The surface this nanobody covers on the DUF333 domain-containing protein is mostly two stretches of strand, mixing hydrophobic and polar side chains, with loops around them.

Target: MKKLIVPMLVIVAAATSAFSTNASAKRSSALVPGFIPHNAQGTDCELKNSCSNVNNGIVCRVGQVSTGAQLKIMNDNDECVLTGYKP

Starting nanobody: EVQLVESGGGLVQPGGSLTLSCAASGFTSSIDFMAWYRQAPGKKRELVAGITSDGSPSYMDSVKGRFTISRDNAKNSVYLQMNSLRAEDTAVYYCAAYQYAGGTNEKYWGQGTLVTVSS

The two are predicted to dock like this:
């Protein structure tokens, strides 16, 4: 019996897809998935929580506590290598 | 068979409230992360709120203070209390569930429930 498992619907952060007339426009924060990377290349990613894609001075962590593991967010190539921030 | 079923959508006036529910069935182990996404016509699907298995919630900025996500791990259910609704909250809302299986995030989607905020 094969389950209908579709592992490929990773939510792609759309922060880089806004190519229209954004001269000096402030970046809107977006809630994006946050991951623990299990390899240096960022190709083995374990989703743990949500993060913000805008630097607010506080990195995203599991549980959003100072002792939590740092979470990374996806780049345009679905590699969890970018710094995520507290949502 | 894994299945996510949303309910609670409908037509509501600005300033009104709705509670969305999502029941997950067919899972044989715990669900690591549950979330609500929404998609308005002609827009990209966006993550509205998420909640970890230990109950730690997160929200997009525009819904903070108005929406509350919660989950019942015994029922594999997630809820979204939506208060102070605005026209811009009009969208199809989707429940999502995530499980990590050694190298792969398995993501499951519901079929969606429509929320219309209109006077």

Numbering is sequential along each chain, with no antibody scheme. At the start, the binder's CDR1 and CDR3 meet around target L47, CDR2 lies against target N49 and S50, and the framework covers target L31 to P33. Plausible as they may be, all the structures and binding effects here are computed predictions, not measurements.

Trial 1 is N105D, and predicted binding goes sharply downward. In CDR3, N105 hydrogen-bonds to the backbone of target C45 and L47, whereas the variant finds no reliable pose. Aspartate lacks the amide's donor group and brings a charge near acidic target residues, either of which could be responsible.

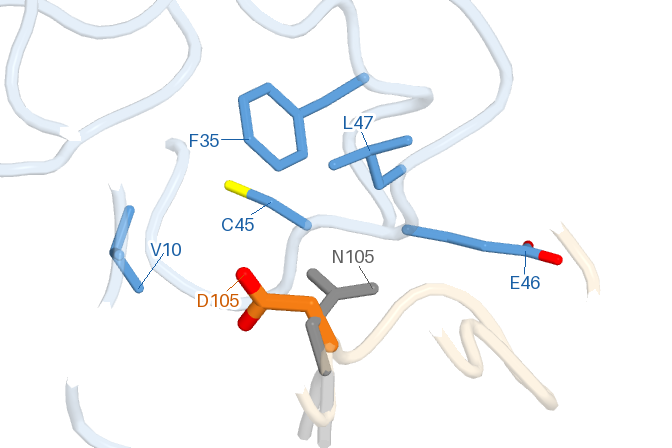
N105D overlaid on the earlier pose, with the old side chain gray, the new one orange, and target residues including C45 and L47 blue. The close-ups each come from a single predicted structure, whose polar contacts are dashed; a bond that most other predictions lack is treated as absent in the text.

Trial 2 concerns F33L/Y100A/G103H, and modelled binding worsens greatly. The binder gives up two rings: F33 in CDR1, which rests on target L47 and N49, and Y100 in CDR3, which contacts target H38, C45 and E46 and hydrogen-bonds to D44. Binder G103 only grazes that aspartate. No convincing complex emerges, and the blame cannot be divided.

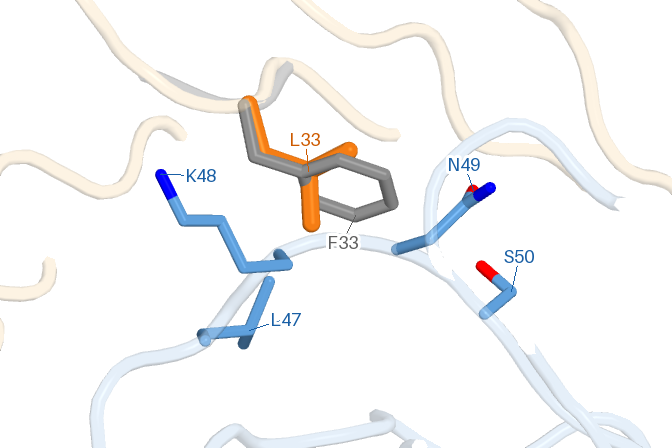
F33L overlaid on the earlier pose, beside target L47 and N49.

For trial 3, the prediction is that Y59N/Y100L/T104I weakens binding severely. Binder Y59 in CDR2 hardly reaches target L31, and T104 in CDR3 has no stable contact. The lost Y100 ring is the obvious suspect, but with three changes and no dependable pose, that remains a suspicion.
━━━━━━━━
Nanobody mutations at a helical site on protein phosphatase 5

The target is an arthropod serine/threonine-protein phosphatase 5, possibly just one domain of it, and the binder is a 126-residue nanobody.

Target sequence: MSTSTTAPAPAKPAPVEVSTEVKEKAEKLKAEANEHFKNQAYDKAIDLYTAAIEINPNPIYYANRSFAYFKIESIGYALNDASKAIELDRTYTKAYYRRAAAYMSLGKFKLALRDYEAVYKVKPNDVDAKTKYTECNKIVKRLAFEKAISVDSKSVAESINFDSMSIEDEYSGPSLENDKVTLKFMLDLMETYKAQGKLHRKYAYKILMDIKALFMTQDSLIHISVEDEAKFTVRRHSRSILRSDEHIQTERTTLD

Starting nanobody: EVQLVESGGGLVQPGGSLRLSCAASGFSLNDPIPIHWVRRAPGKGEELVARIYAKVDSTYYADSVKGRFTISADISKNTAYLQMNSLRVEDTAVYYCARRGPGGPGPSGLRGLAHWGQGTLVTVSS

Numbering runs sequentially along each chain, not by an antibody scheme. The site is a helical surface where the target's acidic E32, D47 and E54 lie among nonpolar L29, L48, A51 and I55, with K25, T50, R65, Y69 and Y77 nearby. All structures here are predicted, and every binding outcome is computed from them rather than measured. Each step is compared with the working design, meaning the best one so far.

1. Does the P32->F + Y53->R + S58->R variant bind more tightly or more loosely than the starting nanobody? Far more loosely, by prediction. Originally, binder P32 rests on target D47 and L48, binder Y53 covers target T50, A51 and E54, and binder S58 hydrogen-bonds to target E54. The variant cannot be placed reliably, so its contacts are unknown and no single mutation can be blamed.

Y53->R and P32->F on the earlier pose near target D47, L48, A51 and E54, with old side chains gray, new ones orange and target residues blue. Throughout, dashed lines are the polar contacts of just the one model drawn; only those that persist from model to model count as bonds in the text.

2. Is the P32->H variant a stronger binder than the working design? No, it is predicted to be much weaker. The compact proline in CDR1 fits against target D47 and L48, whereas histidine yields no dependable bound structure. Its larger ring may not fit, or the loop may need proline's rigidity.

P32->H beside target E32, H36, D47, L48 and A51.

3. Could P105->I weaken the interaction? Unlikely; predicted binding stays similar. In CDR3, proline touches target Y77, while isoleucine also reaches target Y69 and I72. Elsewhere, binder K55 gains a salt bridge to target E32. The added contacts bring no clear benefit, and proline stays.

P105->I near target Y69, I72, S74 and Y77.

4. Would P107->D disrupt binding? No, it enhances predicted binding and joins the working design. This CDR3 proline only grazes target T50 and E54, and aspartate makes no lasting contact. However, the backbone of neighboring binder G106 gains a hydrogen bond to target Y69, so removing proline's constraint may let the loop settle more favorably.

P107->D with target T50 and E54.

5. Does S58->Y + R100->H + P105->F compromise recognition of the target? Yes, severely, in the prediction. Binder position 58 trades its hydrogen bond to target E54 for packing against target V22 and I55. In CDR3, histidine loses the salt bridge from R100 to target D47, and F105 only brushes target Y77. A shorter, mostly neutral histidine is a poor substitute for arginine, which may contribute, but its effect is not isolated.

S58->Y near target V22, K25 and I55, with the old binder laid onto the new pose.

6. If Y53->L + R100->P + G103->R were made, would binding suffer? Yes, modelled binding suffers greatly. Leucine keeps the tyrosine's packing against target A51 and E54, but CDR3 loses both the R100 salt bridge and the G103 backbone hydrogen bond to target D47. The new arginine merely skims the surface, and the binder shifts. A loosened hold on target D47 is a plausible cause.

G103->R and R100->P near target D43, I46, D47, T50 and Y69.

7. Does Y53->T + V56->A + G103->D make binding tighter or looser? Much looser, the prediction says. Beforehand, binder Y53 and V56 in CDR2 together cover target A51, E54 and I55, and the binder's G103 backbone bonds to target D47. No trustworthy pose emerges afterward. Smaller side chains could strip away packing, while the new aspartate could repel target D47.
━━━━━━━━
→ Assignment: Take exactly the lines from the one containing "F33L overlaid on" through the one containing "For trial 3, the" in the data above, and output them with nothing added.

→ Exercise answer:
F33L overlaid on the earlier pose, beside target L47 and N49.

For trial 3, the prediction is that Y59N/Y100L/T104I weakens binding severely. Binder Y59 in CDR2 hardly reaches target L31, and T104 in CDR3 has no stable contact. The lost Y100 ring is the obvious suspect, but with three changes and no dependable pose, that remains a suspicion.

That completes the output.